[Opening Records supplied section]

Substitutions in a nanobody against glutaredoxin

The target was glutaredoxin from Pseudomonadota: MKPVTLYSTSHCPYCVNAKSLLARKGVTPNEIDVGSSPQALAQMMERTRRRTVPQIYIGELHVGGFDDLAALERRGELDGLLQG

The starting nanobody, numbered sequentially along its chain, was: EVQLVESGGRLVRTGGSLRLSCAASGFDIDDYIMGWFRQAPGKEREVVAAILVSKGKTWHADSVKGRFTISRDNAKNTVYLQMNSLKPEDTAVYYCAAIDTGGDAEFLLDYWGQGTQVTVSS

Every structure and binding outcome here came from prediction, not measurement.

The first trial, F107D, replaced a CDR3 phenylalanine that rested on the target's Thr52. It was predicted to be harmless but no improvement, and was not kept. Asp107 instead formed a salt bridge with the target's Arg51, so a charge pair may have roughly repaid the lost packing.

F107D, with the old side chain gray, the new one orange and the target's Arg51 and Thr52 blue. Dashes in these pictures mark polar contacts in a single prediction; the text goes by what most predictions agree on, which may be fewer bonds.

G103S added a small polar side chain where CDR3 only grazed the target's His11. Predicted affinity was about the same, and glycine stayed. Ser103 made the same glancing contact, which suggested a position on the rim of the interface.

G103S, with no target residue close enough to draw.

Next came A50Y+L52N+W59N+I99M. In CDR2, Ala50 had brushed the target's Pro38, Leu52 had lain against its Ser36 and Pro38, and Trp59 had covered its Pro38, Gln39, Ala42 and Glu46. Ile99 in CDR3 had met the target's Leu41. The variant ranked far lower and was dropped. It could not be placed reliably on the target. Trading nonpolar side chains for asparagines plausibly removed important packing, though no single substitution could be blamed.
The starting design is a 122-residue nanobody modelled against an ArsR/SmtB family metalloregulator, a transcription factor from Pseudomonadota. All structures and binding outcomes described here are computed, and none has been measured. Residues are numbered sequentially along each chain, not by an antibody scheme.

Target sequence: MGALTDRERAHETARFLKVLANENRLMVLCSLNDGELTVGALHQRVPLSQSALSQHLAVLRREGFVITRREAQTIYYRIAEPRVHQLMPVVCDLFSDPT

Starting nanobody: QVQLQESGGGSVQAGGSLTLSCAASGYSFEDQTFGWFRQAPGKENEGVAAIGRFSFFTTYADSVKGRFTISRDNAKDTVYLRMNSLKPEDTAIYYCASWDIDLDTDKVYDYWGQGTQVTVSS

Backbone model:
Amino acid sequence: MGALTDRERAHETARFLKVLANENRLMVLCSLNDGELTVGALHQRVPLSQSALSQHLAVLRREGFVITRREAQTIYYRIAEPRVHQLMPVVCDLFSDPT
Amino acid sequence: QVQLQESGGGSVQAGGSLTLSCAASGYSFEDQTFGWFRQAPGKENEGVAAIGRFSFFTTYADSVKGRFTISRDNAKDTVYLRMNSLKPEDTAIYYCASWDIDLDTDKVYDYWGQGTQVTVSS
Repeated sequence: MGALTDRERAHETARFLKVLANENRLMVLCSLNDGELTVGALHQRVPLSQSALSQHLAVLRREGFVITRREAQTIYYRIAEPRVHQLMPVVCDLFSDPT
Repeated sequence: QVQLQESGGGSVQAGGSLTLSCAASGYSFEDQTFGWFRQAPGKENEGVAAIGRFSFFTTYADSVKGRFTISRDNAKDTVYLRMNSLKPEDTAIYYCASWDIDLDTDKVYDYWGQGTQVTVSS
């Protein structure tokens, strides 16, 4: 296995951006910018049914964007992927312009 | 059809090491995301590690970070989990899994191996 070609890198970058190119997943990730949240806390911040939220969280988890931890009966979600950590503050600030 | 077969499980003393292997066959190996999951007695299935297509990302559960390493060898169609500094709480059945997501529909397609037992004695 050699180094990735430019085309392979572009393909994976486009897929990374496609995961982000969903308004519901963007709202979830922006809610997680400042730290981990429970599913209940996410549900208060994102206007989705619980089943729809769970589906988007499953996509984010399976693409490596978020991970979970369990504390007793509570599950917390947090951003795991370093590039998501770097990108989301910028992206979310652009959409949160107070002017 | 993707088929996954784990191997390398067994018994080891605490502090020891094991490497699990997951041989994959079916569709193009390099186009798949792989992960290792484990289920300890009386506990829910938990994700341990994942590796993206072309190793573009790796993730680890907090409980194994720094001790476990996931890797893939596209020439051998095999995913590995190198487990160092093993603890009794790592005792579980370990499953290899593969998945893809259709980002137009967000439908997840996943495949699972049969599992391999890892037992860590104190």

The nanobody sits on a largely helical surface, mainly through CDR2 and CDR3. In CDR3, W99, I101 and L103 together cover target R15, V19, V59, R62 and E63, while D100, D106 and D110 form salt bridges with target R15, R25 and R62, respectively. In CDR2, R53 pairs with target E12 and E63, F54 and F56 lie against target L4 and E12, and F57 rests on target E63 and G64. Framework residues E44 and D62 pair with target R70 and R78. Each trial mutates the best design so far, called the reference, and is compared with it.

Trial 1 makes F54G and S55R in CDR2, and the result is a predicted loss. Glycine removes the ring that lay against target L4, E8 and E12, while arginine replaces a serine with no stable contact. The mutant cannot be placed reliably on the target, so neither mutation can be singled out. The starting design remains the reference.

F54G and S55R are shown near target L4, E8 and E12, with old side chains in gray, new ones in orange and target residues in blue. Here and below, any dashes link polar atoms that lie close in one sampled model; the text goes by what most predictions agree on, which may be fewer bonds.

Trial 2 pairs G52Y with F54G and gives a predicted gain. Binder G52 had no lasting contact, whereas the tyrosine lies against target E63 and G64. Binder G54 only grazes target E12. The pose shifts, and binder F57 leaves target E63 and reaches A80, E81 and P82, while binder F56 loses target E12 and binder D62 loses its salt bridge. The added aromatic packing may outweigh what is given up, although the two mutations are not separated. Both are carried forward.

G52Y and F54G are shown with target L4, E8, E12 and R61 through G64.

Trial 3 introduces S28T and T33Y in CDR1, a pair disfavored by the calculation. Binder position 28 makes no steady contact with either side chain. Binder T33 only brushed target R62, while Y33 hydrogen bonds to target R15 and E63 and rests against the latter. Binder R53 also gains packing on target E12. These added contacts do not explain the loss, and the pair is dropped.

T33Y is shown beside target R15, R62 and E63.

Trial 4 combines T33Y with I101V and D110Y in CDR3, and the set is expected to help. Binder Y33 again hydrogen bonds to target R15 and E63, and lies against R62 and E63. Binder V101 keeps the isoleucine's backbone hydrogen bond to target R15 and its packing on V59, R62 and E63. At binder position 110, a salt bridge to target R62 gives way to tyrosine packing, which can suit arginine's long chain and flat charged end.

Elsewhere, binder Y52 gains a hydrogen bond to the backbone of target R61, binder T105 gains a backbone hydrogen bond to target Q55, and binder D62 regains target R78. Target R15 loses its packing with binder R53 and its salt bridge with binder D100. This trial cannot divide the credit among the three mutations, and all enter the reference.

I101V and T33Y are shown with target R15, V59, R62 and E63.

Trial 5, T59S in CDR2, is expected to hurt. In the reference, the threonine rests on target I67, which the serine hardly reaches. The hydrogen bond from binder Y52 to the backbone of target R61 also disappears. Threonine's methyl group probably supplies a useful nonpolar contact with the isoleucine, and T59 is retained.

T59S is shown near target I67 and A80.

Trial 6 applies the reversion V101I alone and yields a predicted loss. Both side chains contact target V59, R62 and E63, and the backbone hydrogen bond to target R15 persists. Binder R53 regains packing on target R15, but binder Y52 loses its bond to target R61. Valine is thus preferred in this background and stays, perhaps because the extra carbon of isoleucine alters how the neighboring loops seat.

[Closing Records supplied section]

Work task = Could you return the complete set of entries exactly?

Problem solution =
Substitutions in a nanobody against glutaredoxin

The target was glutaredoxin from Pseudomonadota: MKPVTLYSTSHCPYCVNAKSLLARKGVTPNEIDVGSSPQALAQMMERTRRRTVPQIYIGELHVGGFDDLAALERRGELDGLLQG

The starting nanobody, numbered sequentially along its chain, was: EVQLVESGGRLVRTGGSLRLSCAASGFDIDDYIMGWFRQAPGKEREVVAAILVSKGKTWHADSVKGRFTISRDNAKNTVYLQMNSLKPEDTAVYYCAAIDTGGDAEFLLDYWGQGTQVTVSS

Every structure and binding outcome here came from prediction, not measurement.

The first trial, F107D, replaced a CDR3 phenylalanine that rested on the target's Thr52. It was predicted to be harmless but no improvement, and was not kept. Asp107 instead formed a salt bridge with the target's Arg51, so a charge pair may have roughly repaid the lost packing.

F107D, with the old side chain gray, the new one orange and the target's Arg51 and Thr52 blue. Dashes in these pictures mark polar contacts in a single prediction; the text goes by what most predictions agree on, which may be fewer bonds.

G103S added a small polar side chain where CDR3 only grazed the target's His11. Predicted affinity was about the same, and glycine stayed. Ser103 made the same glancing contact, which suggested a position on the rim of the interface.

G103S, with no target residue close enough to draw.

Next came A50Y+L52N+W59N+I99M. In CDR2, Ala50 had brushed the target's Pro38, Leu52 had lain against its Ser36 and Pro38, and Trp59 had covered its Pro38, Gln39, Ala42 and Glu46. Ile99 in CDR3 had met the target's Leu41. The variant ranked far lower and was dropped. It could not be placed reliably on the target. Trading nonpolar side chains for asparagines plausibly removed important packing, though no single substitution could be blamed.
The starting design is a 122-residue nanobody modelled against an ArsR/SmtB family metalloregulator, a transcription factor from Pseudomonadota. All structures and binding outcomes described here are computed, and none has been measured. Residues are numbered sequentially along each chain, not by an antibody scheme.

Target sequence: MGALTDRERAHETARFLKVLANENRLMVLCSLNDGELTVGALHQRVPLSQSALSQHLAVLRREGFVITRREAQTIYYRIAEPRVHQLMPVVCDLFSDPT

Starting nanobody: QVQLQESGGGSVQAGGSLTLSCAASGYSFEDQTFGWFRQAPGKENEGVAAIGRFSFFTTYADSVKGRFTISRDNAKDTVYLRMNSLKPEDTAIYYCASWDIDLDTDKVYDYWGQGTQVTVSS

Backbone model:
Amino acid sequence: MGALTDRERAHETARFLKVLANENRLMVLCSLNDGELTVGALHQRVPLSQSALSQHLAVLRREGFVITRREAQTIYYRIAEPRVHQLMPVVCDLFSDPT
Amino acid sequence: QVQLQESGGGSVQAGGSLTLSCAASGYSFEDQTFGWFRQAPGKENEGVAAIGRFSFFTTYADSVKGRFTISRDNAKDTVYLRMNSLKPEDTAIYYCASWDIDLDTDKVYDYWGQGTQVTVSS
Repeated sequence: MGALTDRERAHETARFLKVLANENRLMVLCSLNDGELTVGALHQRVPLSQSALSQHLAVLRREGFVITRREAQTIYYRIAEPRVHQLMPVVCDLFSDPT
Repeated sequence: QVQLQESGGGSVQAGGSLTLSCAASGYSFEDQTFGWFRQAPGKENEGVAAIGRFSFFTTYADSVKGRFTISRDNAKDTVYLRMNSLKPEDTAIYYCASWDIDLDTDKVYDYWGQGTQVTVSS
């Protein structure tokens, strides 16, 4: 296995951006910018049914964007992927312009 | 059809090491995301590690970070989990899994191996 070609890198970058190119997943990730949240806390911040939220969280988890931890009966979600950590503050600030 | 077969499980003393292997066959190996999951007695299935297509990302559960390493060898169609500094709480059945997501529909397609037992004695 050699180094990735430019085309392979572009393909994976486009897929990374496609995961982000969903308004519901963007709202979830922006809610997680400042730290981990429970599913209940996410549900208060994102206007989705619980089943729809769970589906988007499953996509984010399976693409490596978020991970979970369990504390007793509570599950917390947090951003795991370093590039998501770097990108989301910028992206979310652009959409949160107070002017 | 993707088929996954784990191997390398067994018994080891605490502090020891094991490497699990997951041989994959079916569709193009390099186009798949792989992960290792484990289920300890009386506990829910938990994700341990994942590796993206072309190793573009790796993730680890907090409980194994720094001790476990996931890797893939596209020439051998095999995913590995190198487990160092093993603890009794790592005792579980370990499953290899593969998945893809259709980002137009967000439908997840996943495949699972049969599992391999890892037992860590104190």

The nanobody sits on a largely helical surface, mainly through CDR2 and CDR3. In CDR3, W99, I101 and L103 together cover target R15, V19, V59, R62 and E63, while D100, D106 and D110 form salt bridges with target R15, R25 and R62, respectively. In CDR2, R53 pairs with target E12 and E63, F54 and F56 lie against target L4 and E12, and F57 rests on target E63 and G64. Framework residues E44 and D62 pair with target R70 and R78. Each trial mutates the best design so far, called the reference, and is compared with it.

Trial 1 makes F54G and S55R in CDR2, and the result is a predicted loss. Glycine removes the ring that lay against target L4, E8 and E12, while arginine replaces a serine with no stable contact. The mutant cannot be placed reliably on the target, so neither mutation can be singled out. The starting design remains the reference.

F54G and S55R are shown near target L4, E8 and E12, with old side chains in gray, new ones in orange and target residues in blue. Here and below, any dashes link polar atoms that lie close in one sampled model; the text goes by what most predictions agree on, which may be fewer bonds.

Trial 2 pairs G52Y with F54G and gives a predicted gain. Binder G52 had no lasting contact, whereas the tyrosine lies against target E63 and G64. Binder G54 only grazes target E12. The pose shifts, and binder F57 leaves target E63 and reaches A80, E81 and P82, while binder F56 loses target E12 and binder D62 loses its salt bridge. The added aromatic packing may outweigh what is given up, although the two mutations are not separated. Both are carried forward.

G52Y and F54G are shown with target L4, E8, E12 and R61 through G64.

Trial 3 introduces S28T and T33Y in CDR1, a pair disfavored by the calculation. Binder position 28 makes no steady contact with either side chain. Binder T33 only brushed target R62, while Y33 hydrogen bonds to target R15 and E63 and rests against the latter. Binder R53 also gains packing on target E12. These added contacts do not explain the loss, and the pair is dropped.

T33Y is shown beside target R15, R62 and E63.

Trial 4 combines T33Y with I101V and D110Y in CDR3, and the set is expected to help. Binder Y33 again hydrogen bonds to target R15 and E63, and lies against R62 and E63. Binder V101 keeps the isoleucine's backbone hydrogen bond to target R15 and its packing on V59, R62 and E63. At binder position 110, a salt bridge to target R62 gives way to tyrosine packing, which can suit arginine's long chain and flat charged end.

Elsewhere, binder Y52 gains a hydrogen bond to the backbone of target R61, binder T105 gains a backbone hydrogen bond to target Q55, and binder D62 regains target R78. Target R15 loses its packing with binder R53 and its salt bridge with binder D100. This trial cannot divide the credit among the three mutations, and all enter the reference.

I101V and T33Y are shown with target R15, V59, R62 and E63.

Trial 5, T59S in CDR2, is expected to hurt. In the reference, the threonine rests on target I67, which the serine hardly reaches. The hydrogen bond from binder Y52 to the backbone of target R61 also disappears. Threonine's methyl group probably supplies a useful nonpolar contact with the isoleucine, and T59 is retained.

T59S is shown near target I67 and A80.

Trial 6 applies the reversion V101I alone and yields a predicted loss. Both side chains contact target V59, R62 and E63, and the backbone hydrogen bond to target R15 persists. Binder R53 regains packing on target R15, but binder Y52 loses its bond to target R61. Valine is thus preferred in this background and stays, perhaps because the extra carbon of isoleucine alters how the neighboring loops seat.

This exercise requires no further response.